In this respect, narrative structures have the status of spatial syntaxes. By means of a whole panoply of codes, ordered ways of proceeding and constraints, they regulate changes in space (or moves from one place to another) made by stories in the form of places put in linear or interlaced series: from here (Paris), one goes there (Montargis); this place (a room) includes another (a dream or a memory); etc. More than that, when they are represented in descriptions or acted out by actors (a foreigner, a city-dweller, a ghost), these places are linked together more or, less tightly or easily by "modalities" that specify the kind of passage leading from the one to the other: the transition can be given an "epistemological" modality concerning knowledge (for example: "it's not certain that this is the Place de la Republique"), an "alethic" one concerning existence (for example, "the land of milk and honey is an improbable end- point"), or a deontic one concerning obligation (for example: "from this point, you have to go over to that one").... These are only a few notations among many others, and serve only to indicate with what subtle complexity stories, whether everyday or literary, serve us as means of mass transportation, as metaphorai.

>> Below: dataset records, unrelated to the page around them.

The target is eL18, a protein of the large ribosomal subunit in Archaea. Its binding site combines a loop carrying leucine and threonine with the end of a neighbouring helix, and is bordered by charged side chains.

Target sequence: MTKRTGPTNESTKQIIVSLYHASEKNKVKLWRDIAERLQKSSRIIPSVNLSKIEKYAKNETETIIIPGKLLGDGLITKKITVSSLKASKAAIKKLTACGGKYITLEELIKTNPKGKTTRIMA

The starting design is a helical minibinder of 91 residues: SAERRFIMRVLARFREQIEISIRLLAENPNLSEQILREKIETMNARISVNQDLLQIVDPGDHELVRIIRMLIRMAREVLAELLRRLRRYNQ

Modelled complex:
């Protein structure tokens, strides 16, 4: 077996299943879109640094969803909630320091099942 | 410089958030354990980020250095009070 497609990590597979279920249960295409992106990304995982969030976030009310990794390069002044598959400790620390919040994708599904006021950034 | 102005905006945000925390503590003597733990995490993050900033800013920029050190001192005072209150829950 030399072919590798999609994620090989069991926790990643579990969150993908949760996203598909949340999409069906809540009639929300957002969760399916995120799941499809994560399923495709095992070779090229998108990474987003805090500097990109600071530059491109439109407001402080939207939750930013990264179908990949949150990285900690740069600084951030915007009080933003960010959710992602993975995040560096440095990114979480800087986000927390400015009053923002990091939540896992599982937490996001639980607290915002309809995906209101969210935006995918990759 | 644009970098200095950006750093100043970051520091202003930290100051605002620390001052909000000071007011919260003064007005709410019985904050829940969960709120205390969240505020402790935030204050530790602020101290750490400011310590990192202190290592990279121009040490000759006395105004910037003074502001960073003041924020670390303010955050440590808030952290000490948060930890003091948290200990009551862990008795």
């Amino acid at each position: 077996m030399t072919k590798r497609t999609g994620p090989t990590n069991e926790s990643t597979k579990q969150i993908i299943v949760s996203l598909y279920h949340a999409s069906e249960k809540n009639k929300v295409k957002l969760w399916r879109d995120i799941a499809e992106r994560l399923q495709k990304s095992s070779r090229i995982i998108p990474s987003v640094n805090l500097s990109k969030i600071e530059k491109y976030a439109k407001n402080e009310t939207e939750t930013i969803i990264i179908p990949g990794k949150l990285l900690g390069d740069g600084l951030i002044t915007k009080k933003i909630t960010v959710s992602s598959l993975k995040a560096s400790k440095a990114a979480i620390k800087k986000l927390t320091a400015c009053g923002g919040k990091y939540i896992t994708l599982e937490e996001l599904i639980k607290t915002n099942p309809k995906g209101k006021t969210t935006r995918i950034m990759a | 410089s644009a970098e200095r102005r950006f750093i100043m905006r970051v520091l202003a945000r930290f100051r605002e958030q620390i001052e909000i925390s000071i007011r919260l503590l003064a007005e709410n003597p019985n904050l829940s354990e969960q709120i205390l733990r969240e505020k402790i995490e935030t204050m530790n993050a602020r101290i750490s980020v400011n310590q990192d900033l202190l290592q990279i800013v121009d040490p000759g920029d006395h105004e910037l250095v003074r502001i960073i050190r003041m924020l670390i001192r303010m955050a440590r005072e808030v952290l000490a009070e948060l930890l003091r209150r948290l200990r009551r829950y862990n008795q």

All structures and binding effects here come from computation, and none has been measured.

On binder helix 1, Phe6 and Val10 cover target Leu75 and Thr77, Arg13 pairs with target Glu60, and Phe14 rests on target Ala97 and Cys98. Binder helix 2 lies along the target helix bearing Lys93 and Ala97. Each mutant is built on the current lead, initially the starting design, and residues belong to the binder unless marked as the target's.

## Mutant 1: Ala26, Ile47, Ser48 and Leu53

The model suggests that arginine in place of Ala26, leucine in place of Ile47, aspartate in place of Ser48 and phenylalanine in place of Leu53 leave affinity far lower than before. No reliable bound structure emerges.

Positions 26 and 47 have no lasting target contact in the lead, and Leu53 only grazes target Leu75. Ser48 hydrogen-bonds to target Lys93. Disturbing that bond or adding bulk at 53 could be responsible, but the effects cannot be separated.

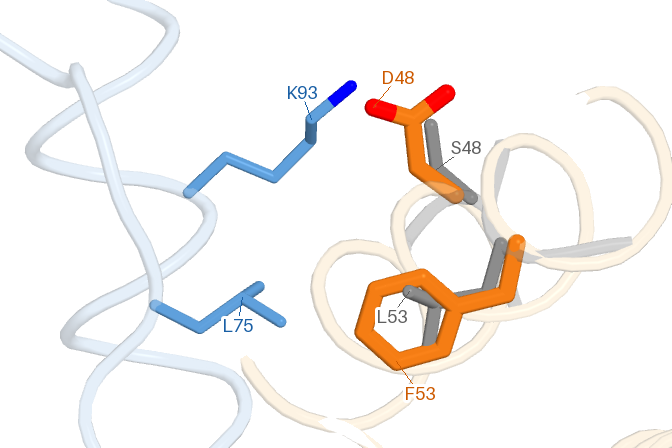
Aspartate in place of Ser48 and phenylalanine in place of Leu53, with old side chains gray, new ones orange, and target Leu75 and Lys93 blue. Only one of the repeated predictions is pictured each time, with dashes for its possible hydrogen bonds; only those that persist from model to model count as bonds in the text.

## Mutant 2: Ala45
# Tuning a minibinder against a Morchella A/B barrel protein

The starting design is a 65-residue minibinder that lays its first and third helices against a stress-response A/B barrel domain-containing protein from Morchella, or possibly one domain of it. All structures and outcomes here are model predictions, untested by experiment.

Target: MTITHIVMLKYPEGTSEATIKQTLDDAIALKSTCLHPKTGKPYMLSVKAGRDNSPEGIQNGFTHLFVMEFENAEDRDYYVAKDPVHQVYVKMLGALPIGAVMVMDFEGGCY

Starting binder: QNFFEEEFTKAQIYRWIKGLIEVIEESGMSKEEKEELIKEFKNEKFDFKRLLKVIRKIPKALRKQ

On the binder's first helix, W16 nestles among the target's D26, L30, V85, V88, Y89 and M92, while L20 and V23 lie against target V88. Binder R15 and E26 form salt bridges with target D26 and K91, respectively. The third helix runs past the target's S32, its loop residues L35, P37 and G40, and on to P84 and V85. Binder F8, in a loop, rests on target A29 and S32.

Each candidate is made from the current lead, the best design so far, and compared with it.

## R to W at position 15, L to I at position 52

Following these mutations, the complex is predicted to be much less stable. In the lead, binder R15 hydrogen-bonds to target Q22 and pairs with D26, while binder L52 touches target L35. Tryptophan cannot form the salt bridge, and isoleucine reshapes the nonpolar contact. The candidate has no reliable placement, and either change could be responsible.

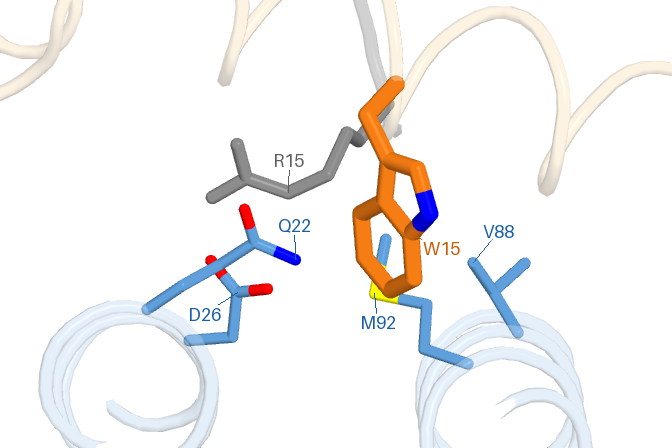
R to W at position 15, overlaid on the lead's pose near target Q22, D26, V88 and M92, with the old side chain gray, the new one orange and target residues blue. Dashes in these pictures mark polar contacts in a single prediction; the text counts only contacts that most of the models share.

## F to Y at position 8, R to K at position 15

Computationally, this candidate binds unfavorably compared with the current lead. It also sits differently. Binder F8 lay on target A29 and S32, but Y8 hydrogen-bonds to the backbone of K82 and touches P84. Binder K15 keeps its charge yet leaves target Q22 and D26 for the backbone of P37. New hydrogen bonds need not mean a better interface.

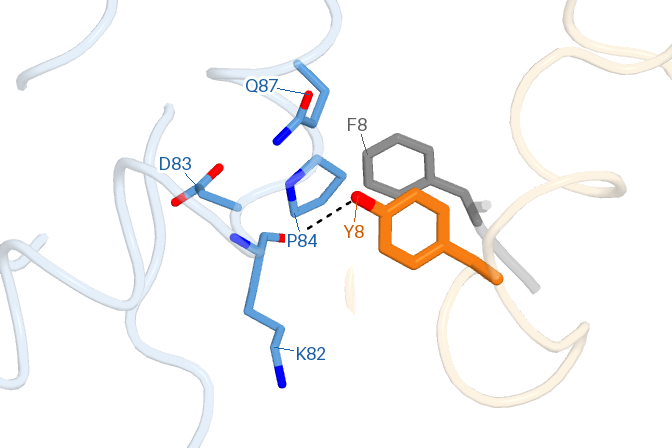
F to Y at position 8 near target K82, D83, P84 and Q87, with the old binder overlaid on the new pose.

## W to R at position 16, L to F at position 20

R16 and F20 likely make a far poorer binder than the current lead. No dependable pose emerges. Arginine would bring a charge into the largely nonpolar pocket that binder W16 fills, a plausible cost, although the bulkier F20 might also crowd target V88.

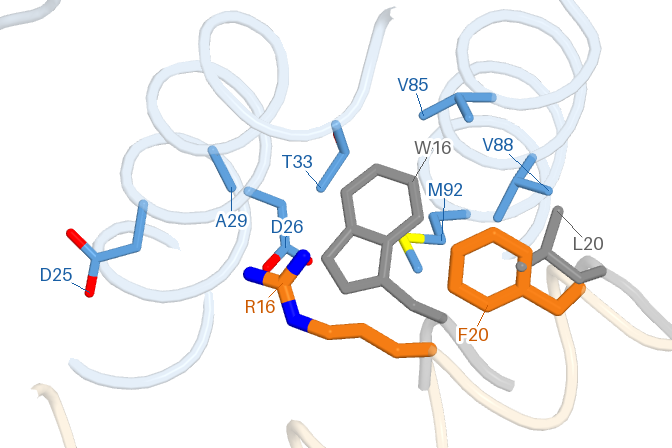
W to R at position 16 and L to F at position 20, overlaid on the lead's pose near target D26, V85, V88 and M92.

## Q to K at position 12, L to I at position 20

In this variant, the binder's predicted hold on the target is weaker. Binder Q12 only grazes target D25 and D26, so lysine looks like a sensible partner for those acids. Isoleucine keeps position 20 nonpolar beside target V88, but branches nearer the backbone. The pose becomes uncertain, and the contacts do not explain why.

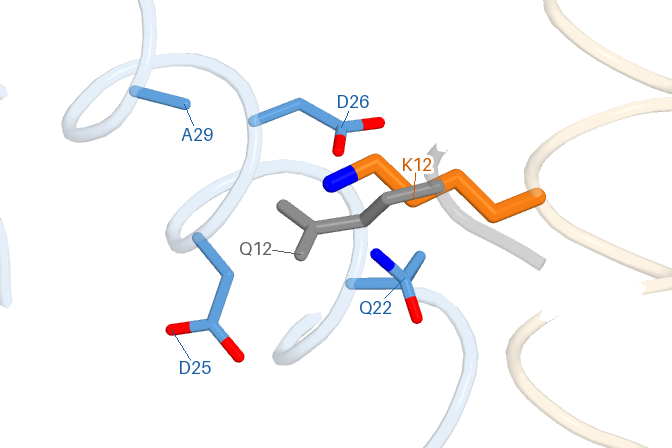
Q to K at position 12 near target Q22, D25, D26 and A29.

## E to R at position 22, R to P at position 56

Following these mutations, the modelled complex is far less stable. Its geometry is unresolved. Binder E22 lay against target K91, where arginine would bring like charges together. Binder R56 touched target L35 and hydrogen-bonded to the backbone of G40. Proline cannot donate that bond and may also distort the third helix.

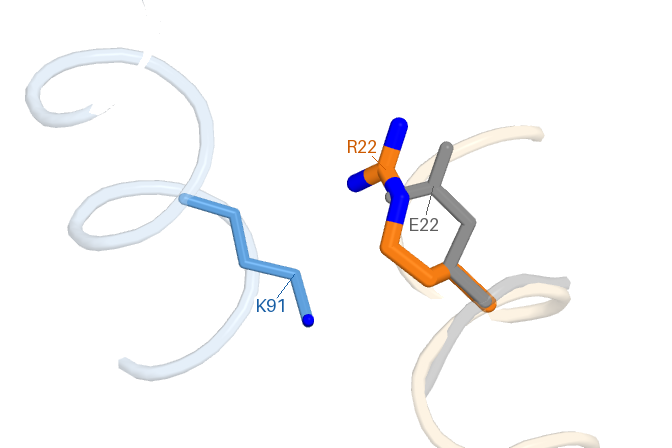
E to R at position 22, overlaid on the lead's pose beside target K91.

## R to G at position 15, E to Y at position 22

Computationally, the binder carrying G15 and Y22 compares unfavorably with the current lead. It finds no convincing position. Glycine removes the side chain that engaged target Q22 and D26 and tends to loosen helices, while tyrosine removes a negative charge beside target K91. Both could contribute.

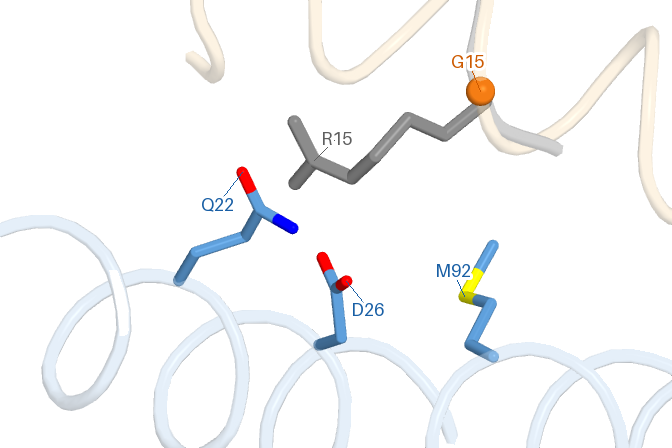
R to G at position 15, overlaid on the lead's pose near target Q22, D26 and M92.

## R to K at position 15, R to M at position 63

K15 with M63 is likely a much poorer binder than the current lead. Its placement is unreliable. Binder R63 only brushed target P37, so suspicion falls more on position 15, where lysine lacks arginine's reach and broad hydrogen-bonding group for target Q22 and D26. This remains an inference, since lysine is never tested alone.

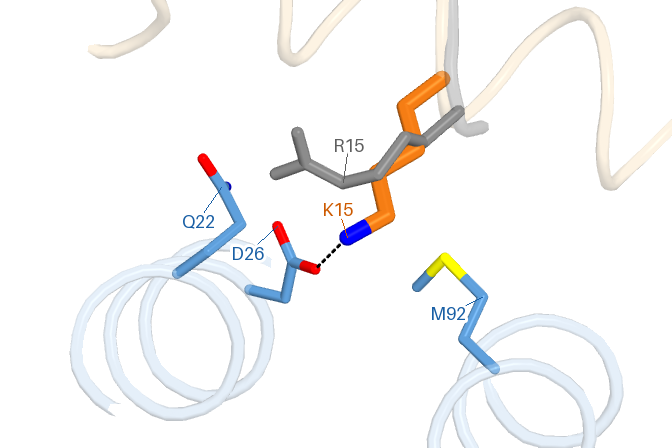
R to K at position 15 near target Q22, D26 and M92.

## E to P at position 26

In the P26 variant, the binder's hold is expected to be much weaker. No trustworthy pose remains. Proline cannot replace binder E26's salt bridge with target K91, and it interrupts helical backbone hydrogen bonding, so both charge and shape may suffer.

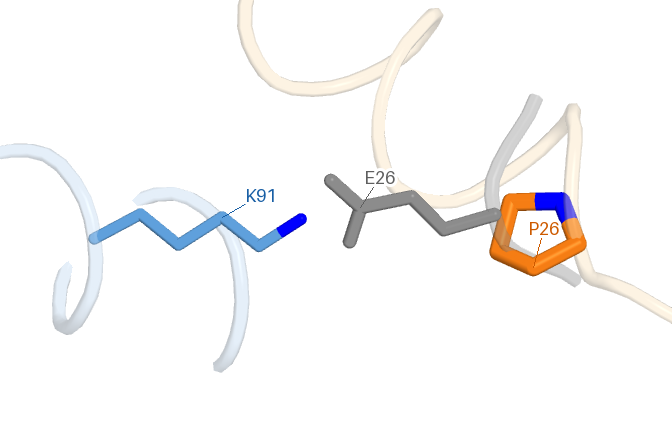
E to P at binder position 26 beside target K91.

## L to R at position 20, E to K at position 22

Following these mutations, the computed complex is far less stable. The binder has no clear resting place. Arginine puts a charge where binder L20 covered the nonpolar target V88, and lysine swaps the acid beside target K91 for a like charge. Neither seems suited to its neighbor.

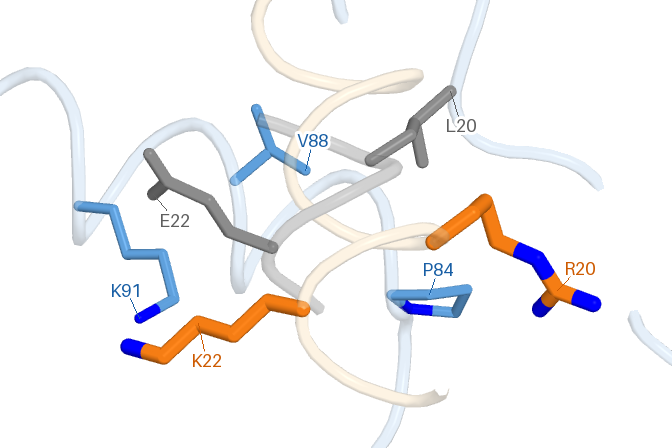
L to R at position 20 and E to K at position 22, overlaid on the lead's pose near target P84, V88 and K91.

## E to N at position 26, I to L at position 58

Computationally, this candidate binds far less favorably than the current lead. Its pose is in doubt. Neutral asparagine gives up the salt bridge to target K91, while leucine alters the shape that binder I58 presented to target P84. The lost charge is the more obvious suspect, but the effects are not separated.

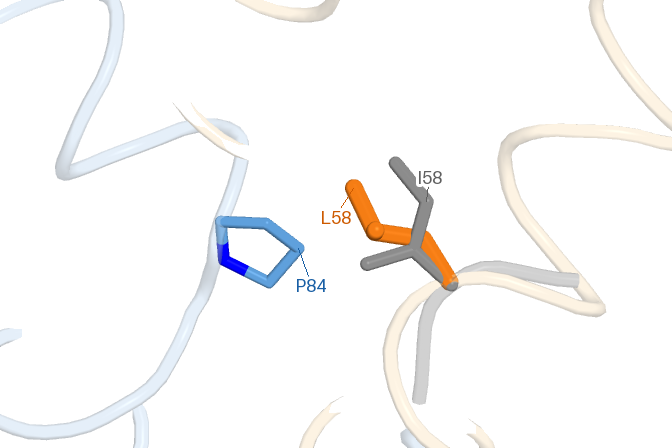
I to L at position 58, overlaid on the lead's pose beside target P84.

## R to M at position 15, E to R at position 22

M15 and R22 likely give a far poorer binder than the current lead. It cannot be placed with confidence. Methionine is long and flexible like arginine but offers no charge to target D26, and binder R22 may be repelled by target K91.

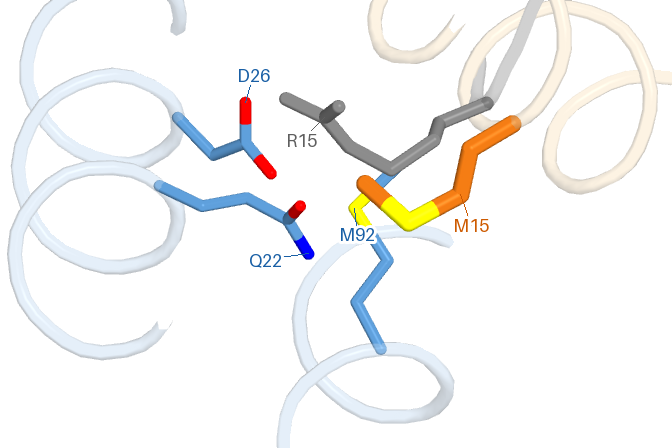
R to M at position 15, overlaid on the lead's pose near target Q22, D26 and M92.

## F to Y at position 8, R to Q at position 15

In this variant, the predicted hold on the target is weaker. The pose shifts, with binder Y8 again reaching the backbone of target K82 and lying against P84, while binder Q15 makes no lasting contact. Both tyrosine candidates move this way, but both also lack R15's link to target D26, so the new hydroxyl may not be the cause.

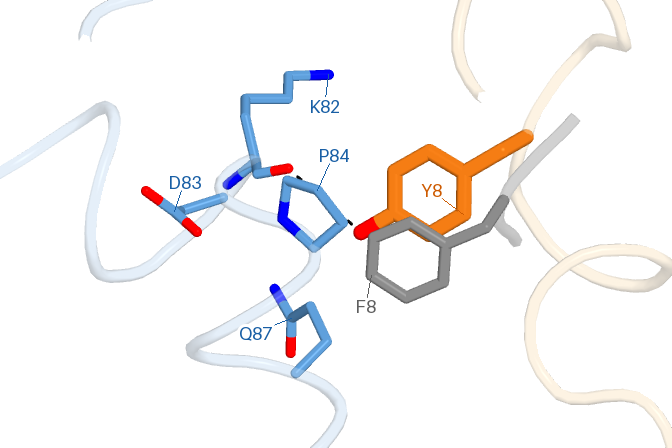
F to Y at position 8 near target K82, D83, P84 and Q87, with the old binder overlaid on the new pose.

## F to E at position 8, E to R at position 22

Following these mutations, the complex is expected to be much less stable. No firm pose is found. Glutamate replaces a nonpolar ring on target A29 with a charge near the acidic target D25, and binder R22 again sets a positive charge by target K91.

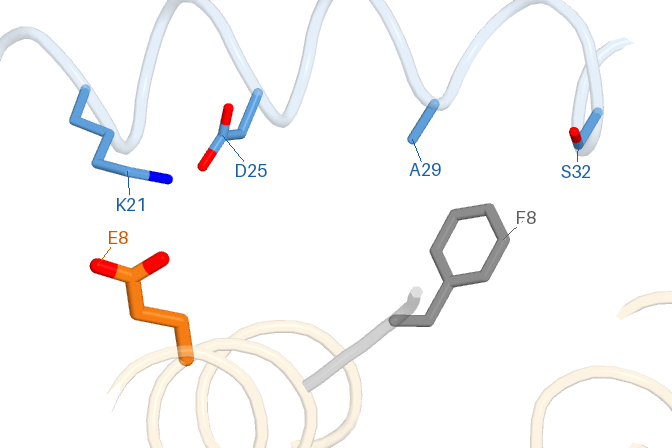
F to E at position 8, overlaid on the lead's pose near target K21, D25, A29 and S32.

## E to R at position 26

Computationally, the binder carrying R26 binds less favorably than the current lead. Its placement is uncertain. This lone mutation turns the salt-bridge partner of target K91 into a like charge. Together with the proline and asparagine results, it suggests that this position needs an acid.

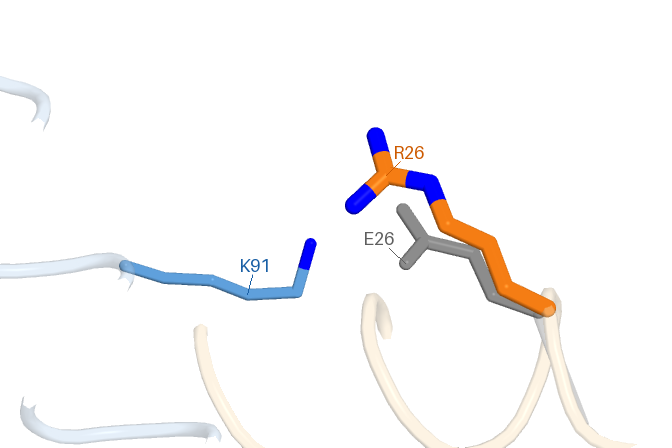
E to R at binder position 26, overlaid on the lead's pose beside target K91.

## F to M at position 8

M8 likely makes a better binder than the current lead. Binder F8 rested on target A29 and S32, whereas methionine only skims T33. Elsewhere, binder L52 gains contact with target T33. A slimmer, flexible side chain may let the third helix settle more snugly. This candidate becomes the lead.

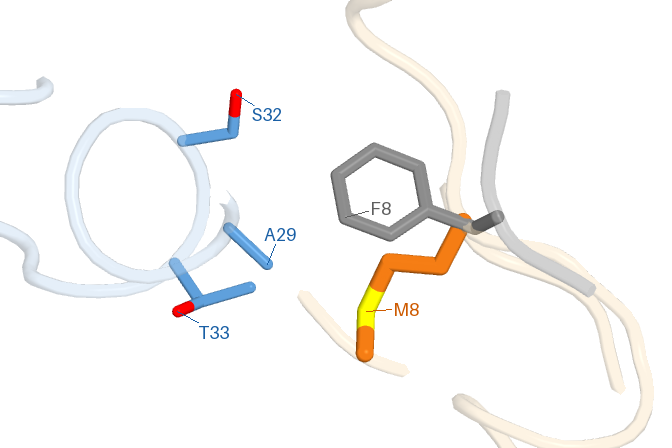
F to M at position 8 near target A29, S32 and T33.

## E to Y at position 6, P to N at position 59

Every story is a travel story—a spatial practice. For this reason, spatial practices concern everyday tactics, are part of them, from the alphabet of spatial indication ("It's to the right," "Take a left"), the beginning of a story the rest of which is written by footsteps, to the daily "news" ("Guess who I met at the bakery?"), television news reports ("Teheran: Khomeini is becoming increasingly isolated ... "), legends (Cinderellas living in hovels), and stories that are told (memories and fiction of foreign lands or more or less distant times in the past). These narrated adventures, simultaneously producing geographies of actions and drift-ing into the commonplaces of an order, do not merely constitute a "supplement" to pedestrian enunciations and rhetorics. They are not satisfied with displacing the latter and transposing them into the field of language. In reality, they organize walks. They make the journey, before or during the time the feet perform it."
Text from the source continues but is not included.